» ABOUT THIS EXERCISE:
Search the data for the word "domain" and copy every line that contains it.

Records from a data source
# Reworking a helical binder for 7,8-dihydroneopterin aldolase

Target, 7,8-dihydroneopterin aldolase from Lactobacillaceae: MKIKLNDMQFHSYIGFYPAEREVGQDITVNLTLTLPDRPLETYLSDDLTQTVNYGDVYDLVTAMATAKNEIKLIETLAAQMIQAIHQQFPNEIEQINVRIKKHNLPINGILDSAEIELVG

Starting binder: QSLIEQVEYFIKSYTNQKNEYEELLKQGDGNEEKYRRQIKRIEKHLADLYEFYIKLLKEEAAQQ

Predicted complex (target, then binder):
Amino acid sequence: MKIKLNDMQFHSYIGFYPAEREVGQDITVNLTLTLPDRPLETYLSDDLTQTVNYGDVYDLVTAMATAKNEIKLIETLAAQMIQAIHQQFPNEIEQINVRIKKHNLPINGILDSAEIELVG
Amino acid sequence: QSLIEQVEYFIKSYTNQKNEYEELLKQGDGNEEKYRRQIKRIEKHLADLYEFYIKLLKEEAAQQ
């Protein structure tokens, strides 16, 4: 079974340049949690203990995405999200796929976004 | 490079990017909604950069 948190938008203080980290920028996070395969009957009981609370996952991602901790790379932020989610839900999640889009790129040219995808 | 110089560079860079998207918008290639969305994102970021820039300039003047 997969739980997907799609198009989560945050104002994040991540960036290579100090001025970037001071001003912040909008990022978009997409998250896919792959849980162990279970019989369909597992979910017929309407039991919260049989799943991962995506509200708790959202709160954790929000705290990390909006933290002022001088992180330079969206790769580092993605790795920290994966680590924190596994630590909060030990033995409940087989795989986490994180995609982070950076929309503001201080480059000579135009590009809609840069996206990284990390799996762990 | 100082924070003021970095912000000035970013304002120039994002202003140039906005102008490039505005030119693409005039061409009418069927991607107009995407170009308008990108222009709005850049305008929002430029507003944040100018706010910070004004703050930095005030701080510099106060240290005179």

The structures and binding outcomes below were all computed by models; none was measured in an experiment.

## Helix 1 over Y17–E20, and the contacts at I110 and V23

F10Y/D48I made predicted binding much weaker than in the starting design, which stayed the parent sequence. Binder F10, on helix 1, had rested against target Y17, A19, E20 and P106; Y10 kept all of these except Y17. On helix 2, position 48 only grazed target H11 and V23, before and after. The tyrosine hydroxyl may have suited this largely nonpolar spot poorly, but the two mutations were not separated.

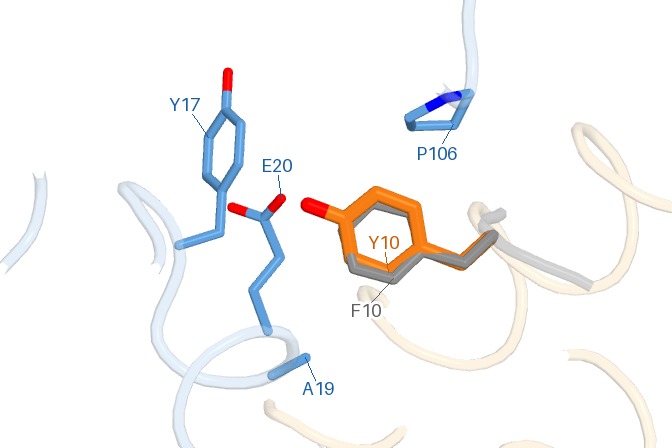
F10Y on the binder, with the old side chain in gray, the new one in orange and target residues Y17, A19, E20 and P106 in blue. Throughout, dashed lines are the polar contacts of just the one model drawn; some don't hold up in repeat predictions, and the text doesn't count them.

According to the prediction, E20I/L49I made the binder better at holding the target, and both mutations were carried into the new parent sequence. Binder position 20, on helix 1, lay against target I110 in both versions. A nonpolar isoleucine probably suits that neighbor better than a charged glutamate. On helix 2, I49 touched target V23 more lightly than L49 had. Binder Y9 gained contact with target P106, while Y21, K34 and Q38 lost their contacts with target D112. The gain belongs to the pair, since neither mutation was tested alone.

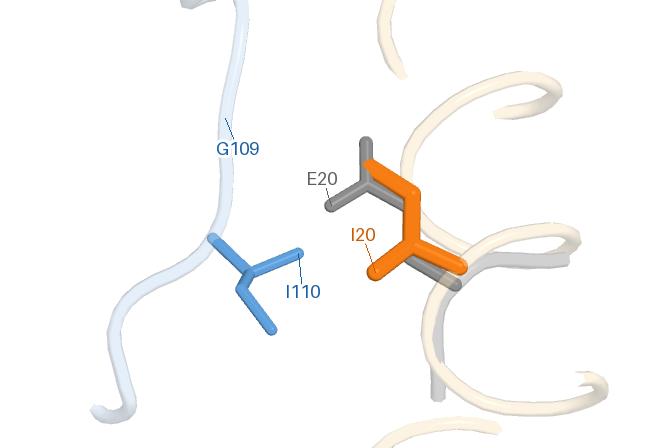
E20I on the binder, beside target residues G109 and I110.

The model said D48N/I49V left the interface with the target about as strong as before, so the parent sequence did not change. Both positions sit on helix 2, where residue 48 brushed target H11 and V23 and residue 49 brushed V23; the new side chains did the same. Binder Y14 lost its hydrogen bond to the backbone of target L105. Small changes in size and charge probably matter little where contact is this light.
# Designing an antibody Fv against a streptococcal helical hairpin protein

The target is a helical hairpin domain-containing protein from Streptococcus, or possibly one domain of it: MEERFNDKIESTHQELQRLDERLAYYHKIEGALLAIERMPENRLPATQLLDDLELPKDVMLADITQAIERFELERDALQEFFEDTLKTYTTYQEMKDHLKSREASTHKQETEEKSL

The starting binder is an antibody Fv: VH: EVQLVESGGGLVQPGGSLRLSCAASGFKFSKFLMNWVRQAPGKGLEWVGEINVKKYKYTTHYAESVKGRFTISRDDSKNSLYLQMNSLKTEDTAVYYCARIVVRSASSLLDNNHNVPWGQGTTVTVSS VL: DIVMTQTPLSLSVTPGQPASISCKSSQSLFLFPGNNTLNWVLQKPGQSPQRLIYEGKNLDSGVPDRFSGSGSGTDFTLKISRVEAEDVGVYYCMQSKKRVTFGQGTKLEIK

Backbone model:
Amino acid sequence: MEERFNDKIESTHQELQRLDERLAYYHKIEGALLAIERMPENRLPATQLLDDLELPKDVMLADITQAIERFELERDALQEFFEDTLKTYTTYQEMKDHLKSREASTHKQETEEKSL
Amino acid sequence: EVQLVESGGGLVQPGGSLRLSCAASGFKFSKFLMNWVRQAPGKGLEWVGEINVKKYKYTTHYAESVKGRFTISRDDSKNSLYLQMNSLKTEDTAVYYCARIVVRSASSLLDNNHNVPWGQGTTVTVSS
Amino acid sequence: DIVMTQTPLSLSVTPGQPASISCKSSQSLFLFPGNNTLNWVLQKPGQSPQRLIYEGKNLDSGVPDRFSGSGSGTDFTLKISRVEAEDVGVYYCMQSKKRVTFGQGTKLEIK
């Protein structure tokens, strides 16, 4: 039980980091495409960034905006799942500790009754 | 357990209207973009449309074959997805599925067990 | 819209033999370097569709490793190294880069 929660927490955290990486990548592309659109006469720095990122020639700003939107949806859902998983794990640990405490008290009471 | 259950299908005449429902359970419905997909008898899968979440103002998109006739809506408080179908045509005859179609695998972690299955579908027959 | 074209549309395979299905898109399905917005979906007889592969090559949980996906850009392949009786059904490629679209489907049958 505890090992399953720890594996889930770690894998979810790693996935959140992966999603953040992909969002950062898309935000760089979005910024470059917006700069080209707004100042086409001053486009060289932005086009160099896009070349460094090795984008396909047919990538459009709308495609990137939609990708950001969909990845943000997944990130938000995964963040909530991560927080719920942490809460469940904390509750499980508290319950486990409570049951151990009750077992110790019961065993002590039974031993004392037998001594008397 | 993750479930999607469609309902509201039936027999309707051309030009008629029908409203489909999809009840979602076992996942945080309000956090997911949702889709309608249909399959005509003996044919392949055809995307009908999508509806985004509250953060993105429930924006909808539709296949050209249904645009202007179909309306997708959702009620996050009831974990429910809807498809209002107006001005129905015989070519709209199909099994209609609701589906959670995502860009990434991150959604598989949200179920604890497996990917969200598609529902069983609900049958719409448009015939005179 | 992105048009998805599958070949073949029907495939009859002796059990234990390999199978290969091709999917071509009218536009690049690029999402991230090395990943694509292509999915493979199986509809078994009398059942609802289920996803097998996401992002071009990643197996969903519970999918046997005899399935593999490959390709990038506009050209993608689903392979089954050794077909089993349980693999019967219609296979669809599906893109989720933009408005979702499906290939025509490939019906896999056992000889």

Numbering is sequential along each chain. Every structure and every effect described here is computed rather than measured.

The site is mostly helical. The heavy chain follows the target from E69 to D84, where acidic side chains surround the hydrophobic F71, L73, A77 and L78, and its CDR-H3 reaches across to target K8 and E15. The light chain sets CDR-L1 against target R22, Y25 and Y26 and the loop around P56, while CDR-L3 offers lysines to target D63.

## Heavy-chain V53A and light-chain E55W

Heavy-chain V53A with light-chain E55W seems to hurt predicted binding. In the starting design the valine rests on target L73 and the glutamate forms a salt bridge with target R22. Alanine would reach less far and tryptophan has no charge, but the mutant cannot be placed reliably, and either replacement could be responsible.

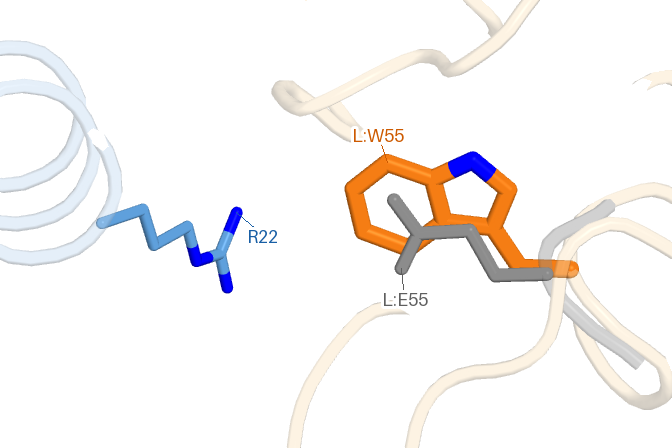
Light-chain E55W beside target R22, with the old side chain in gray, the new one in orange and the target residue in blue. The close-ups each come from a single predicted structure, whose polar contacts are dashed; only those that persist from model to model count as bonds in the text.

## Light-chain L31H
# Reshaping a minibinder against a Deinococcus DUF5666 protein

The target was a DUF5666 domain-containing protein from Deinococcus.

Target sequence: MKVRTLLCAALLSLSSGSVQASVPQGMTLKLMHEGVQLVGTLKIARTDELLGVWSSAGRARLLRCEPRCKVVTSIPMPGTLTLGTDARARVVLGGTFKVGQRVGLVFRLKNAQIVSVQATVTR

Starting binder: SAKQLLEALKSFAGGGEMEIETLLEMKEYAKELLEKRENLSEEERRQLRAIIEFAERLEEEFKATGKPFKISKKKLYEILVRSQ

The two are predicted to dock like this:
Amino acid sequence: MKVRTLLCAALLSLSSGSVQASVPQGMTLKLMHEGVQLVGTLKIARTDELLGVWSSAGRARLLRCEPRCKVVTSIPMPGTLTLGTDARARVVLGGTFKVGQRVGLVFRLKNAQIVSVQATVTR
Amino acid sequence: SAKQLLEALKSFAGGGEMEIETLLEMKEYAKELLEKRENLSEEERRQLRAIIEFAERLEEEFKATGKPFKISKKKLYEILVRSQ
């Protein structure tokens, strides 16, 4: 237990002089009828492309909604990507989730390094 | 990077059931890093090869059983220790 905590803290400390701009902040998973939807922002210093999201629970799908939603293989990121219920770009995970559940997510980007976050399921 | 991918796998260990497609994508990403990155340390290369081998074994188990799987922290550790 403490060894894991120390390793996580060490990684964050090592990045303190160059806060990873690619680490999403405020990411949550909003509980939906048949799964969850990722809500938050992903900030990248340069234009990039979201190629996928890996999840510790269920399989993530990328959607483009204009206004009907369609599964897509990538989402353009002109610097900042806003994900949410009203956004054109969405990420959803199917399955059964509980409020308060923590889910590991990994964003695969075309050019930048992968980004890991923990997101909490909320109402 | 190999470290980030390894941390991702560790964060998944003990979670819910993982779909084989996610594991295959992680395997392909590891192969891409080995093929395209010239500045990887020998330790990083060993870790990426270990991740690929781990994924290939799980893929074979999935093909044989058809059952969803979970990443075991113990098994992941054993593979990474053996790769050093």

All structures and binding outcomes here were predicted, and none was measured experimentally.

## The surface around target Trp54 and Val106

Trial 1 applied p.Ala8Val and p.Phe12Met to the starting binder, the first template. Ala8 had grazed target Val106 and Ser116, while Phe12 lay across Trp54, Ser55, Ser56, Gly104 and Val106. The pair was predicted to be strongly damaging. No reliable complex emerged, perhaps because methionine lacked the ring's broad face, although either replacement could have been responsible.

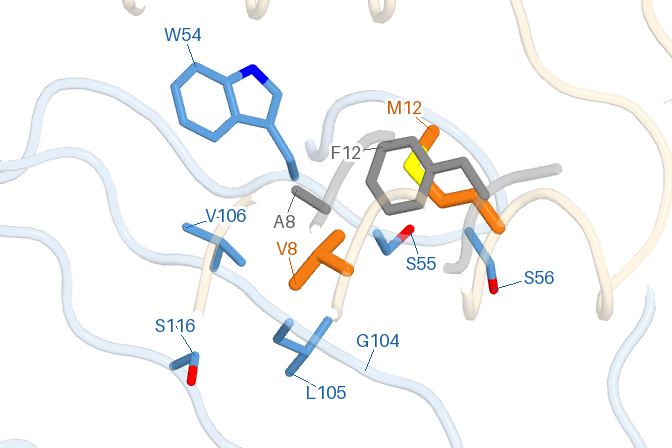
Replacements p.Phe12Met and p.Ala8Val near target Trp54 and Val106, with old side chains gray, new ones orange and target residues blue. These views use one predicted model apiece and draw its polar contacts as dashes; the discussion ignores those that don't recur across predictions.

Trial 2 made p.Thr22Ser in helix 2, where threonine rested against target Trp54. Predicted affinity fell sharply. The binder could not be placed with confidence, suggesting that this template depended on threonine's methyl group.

» YOUR RESPONSE:
The target is a helical hairpin domain-containing protein from Streptococcus, or possibly one domain of it: MEERFNDKIESTHQELQRLDERLAYYHKIEGALLAIERMPENRLPATQLLDDLELPKDVMLADITQAIERFELERDALQEFFEDTLKTYTTYQEMKDHLKSREASTHKQETEEKSL
The target was a DUF5666 domain-containing protein from Deinococcus.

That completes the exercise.